Shaheen Mistri is a social activist and an educator, and the founder and chairperson of the Akanksha Foundation. She has also founded Teach For India, a movement with the vision of providing a good education to all children in the country.
Shaheen Mistri was born in Mumbai. Moving around with her father, who was a senior banker in Citigroup, Mistri had an international upbringing. She has a Master’s Degree in Education from the University of Manchester, England. By the time she returned to India at the age of eighteen, she’d lived in thirteen different countries, a background that she says helped her in her initiatives. Having been in over ten different schools helped her understand people, how to mobilize them, and how to adapt to different systems.

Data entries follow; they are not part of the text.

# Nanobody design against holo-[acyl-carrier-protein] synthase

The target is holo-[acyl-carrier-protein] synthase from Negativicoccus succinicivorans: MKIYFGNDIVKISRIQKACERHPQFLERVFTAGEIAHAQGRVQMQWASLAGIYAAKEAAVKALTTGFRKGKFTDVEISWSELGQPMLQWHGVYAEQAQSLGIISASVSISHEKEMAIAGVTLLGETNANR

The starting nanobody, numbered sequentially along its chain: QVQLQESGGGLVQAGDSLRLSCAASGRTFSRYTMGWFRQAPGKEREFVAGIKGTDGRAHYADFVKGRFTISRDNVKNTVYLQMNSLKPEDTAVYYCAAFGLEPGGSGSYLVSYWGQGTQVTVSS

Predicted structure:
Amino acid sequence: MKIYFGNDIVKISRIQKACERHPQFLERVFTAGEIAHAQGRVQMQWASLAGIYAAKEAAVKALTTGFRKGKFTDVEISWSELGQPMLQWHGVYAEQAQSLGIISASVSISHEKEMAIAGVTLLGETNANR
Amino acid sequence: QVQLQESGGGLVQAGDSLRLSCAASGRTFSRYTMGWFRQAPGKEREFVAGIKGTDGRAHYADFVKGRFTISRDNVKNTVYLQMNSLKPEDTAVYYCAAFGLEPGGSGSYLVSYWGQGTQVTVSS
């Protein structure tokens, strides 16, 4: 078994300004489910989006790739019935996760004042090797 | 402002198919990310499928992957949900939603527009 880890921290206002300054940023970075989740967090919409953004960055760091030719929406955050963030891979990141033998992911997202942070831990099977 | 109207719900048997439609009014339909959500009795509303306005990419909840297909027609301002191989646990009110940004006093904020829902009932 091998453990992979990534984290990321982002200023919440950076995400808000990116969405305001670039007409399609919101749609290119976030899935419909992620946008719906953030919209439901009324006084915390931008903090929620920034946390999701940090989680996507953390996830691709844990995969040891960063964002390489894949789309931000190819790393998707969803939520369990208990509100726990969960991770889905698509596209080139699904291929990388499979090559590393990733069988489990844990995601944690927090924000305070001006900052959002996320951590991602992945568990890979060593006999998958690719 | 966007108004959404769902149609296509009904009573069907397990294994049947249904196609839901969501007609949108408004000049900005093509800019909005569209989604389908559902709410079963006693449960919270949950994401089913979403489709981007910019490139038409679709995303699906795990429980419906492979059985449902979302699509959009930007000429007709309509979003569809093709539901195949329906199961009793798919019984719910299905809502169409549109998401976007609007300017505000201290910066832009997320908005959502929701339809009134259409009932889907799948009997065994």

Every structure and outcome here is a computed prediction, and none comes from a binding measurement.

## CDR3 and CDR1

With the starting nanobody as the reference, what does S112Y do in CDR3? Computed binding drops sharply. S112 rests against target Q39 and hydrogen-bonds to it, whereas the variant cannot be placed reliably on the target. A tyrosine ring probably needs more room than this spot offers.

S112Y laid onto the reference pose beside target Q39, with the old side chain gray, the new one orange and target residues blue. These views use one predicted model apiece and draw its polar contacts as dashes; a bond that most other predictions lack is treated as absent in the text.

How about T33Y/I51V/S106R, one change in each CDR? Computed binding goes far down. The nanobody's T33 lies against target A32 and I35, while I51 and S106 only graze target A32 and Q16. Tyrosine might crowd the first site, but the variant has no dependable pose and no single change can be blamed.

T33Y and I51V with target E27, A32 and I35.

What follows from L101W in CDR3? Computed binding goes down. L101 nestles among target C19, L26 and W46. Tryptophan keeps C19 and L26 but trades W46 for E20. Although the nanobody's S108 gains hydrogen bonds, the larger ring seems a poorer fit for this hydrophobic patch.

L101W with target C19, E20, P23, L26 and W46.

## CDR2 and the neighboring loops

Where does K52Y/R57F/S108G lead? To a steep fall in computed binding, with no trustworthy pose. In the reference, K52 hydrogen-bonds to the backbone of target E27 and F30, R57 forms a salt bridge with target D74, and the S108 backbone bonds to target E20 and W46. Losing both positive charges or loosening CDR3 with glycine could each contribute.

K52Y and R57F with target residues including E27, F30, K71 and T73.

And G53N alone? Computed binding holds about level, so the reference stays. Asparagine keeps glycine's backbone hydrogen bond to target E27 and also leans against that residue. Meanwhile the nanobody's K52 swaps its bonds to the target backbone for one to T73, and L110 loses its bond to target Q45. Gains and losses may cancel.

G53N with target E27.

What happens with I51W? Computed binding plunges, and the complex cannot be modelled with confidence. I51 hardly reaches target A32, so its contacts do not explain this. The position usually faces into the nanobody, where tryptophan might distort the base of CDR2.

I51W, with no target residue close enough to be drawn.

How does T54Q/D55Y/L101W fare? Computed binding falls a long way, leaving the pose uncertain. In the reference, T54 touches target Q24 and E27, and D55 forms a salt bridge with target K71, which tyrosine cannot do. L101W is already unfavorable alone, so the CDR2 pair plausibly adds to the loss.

After moving back to Mumbai, Mistri saw that children living in the city’s slums lacked access to quality education, thereby being deprived of the chance to acquire the skills necessary to compete in India’s formal, competitive job market. Seeing this, she founded the first Akanksha Center in 1989, enrolling fifteen children and employing college friends as volunteers. From this beginning evolved into the Akanksha Foundation, a non-profit education project that provides after-school tutoring to children from low-income communities. In twenty five years, the Akanksha Foundation had expanded to fifty one centers and sixteen schools in Mumbai and Pune, serving more than four thousand children.
In 2006, sixteen years after starting the Akanksha Foundation, Mistri felt the need to address the issue of educational inequity on a larger scale. In 2007, she met with Wendy Kopp, the founder of Teach For America and was struck by the idea of leadership being at the core of the solution. In 2009, Mistri began Teach For India, beginning what she hoped would become a nationwide movement of diverse leaders. Teach for India enlists India’s most promising college graduates and young professionals to spend two years teaching in low income schools in an attempt to bridge the educational gap in the country.
Shaheen Mistri is an Ashoka Fellow, a Global Leader for Tomorrow at the World Economic Forum, an Asia Society 21 Leader. She serves on the boards of Ummeed, The Thermax Social Initiatives Foundation, The Indian School Leader Institute, and Design for Change. She has earned global recognition for her dedication and commitment to the fight for educational equity.